> **Available data**:
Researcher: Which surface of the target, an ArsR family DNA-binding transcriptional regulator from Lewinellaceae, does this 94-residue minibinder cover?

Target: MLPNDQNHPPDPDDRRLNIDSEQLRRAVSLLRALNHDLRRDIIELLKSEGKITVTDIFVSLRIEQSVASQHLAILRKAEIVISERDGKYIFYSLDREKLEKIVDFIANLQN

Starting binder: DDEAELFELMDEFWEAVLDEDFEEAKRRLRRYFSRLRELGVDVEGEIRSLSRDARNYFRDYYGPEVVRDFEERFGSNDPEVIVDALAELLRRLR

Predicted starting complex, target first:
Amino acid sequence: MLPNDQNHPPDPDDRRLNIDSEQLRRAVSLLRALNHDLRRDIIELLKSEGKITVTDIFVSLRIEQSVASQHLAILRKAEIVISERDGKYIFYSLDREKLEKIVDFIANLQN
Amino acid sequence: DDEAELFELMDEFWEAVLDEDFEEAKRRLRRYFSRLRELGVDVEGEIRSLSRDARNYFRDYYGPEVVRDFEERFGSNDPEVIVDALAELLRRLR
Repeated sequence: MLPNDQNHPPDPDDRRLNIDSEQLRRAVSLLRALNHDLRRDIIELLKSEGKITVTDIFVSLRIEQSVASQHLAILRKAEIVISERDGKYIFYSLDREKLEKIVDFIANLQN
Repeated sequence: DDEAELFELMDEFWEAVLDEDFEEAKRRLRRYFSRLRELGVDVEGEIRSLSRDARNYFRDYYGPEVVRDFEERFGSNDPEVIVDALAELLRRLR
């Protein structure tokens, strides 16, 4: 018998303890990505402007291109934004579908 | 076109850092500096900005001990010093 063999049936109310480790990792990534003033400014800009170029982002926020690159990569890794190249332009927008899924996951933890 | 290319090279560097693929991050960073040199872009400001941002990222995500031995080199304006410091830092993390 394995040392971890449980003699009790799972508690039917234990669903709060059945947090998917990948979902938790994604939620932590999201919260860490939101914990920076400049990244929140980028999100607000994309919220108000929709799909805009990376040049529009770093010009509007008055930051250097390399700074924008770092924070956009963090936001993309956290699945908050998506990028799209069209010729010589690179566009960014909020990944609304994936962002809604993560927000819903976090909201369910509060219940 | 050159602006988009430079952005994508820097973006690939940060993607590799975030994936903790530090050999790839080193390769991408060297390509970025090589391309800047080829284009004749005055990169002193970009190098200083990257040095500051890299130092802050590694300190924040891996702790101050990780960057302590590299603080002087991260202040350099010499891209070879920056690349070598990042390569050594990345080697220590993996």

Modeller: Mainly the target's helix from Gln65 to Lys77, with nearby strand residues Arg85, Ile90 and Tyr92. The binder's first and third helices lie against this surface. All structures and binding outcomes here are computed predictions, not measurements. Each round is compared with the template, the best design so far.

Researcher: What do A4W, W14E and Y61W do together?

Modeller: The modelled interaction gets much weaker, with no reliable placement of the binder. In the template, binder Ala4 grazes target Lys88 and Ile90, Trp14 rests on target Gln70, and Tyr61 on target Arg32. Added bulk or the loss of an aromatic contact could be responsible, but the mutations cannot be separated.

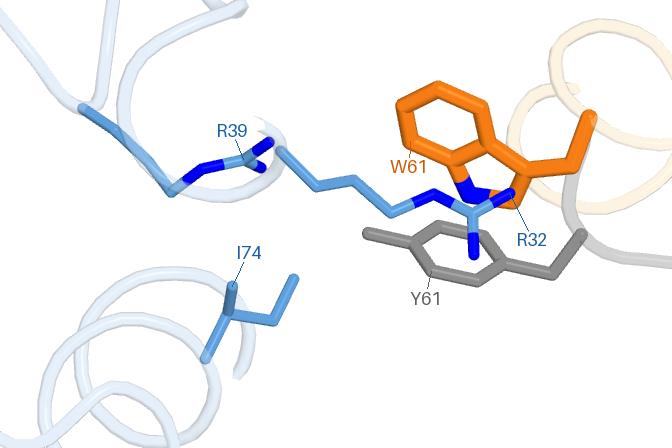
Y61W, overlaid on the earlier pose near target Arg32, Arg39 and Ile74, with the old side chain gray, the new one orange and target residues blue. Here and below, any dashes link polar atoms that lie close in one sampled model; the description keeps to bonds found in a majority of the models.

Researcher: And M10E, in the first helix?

--

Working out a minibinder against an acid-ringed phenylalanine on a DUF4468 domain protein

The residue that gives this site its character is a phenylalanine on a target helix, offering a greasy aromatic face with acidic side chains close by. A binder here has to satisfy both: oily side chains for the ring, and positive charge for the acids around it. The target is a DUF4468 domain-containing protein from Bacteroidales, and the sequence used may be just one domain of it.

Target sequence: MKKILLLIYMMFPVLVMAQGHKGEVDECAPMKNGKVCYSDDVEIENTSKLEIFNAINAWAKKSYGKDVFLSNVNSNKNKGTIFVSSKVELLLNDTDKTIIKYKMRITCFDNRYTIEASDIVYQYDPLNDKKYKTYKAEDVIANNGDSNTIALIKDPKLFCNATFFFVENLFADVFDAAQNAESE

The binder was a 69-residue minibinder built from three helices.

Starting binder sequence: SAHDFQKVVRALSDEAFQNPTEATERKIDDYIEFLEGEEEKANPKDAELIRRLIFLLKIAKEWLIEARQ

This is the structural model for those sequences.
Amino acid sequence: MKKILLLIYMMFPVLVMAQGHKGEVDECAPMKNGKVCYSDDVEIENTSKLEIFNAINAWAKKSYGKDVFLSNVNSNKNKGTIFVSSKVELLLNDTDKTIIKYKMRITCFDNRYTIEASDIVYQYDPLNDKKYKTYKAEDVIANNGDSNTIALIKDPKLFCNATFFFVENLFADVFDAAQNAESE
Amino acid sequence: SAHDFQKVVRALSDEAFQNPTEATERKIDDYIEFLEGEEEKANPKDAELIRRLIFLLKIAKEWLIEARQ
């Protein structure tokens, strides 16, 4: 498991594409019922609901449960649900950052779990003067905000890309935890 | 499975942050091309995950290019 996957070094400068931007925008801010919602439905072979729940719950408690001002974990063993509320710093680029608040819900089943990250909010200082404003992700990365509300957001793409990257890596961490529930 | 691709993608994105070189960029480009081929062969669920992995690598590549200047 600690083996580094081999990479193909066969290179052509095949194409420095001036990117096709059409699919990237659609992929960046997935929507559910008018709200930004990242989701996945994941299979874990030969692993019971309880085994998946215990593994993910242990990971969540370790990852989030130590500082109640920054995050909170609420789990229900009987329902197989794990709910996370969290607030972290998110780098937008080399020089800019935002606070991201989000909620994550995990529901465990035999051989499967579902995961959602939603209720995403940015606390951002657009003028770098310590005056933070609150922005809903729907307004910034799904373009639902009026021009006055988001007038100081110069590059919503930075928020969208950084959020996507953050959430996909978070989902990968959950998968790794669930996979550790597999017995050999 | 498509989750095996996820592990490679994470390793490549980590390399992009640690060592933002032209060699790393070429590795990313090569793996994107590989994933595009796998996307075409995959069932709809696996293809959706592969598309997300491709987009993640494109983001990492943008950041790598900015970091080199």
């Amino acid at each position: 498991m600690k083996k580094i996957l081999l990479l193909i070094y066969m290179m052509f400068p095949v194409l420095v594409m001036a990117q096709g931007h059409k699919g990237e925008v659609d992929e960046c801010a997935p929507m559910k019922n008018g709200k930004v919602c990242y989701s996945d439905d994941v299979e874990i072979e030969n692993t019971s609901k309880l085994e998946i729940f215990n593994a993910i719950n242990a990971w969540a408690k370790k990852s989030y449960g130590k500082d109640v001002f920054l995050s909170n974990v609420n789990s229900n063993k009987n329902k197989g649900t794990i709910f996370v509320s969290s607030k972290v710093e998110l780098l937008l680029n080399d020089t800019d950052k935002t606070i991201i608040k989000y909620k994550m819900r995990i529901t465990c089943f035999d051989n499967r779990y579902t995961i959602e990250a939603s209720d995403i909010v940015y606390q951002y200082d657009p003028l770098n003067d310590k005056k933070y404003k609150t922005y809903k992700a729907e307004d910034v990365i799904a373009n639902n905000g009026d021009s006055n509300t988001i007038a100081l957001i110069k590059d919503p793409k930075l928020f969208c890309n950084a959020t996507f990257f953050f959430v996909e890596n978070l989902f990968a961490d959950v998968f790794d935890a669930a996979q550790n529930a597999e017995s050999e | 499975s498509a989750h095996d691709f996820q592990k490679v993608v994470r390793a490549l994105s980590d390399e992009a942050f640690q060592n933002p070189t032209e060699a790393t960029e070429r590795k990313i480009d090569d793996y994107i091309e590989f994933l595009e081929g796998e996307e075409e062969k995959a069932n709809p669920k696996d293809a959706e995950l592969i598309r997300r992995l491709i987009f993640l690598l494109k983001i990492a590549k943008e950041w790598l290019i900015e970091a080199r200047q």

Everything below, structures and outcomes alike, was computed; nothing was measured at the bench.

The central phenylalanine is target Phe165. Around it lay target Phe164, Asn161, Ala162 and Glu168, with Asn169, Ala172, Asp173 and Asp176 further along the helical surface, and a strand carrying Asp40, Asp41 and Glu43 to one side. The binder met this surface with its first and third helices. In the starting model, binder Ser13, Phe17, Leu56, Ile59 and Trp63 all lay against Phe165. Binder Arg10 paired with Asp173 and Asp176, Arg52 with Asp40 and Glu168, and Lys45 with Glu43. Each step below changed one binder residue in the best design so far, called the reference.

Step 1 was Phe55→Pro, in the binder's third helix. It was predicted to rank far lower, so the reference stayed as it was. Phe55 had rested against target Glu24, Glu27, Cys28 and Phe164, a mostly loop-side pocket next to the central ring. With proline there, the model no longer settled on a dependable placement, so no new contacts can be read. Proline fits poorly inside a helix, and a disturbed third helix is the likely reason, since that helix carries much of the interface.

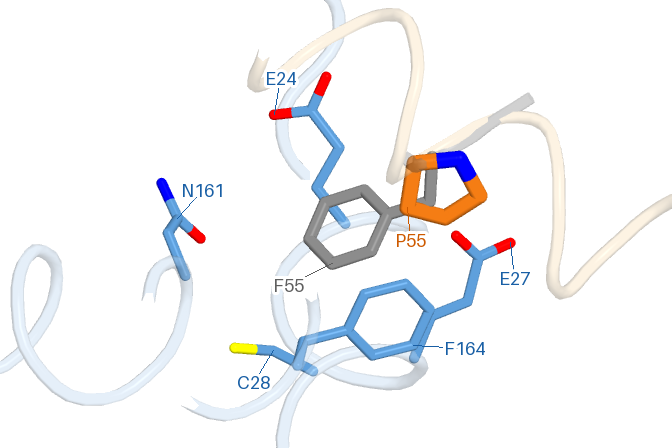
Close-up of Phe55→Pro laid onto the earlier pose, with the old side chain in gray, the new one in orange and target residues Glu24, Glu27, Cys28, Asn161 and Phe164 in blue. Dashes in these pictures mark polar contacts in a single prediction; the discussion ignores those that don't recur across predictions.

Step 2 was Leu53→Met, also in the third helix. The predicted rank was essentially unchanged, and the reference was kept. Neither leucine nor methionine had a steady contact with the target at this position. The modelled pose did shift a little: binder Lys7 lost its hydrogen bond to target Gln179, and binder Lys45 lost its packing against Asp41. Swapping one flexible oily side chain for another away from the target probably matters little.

> **Your task**: Would you please return all lines of the data that include the word "Modeller"?

> **Answer section**:
Modeller: Mainly the target's helix from Gln65 to Lys77, with nearby strand residues Arg85, Ile90 and Tyr92. The binder's first and third helices lie against this surface. All structures and binding outcomes here are computed predictions, not measurements. Each round is compared with the template, the best design so far.
Modeller: The modelled interaction gets much weaker, with no reliable placement of the binder. In the template, binder Ala4 grazes target Lys88 and Ile90, Trp14 rests on target Gln70, and Tyr61 on target Arg32. Added bulk or the loss of an aromatic contact could be responsible, but the mutations cannot be separated.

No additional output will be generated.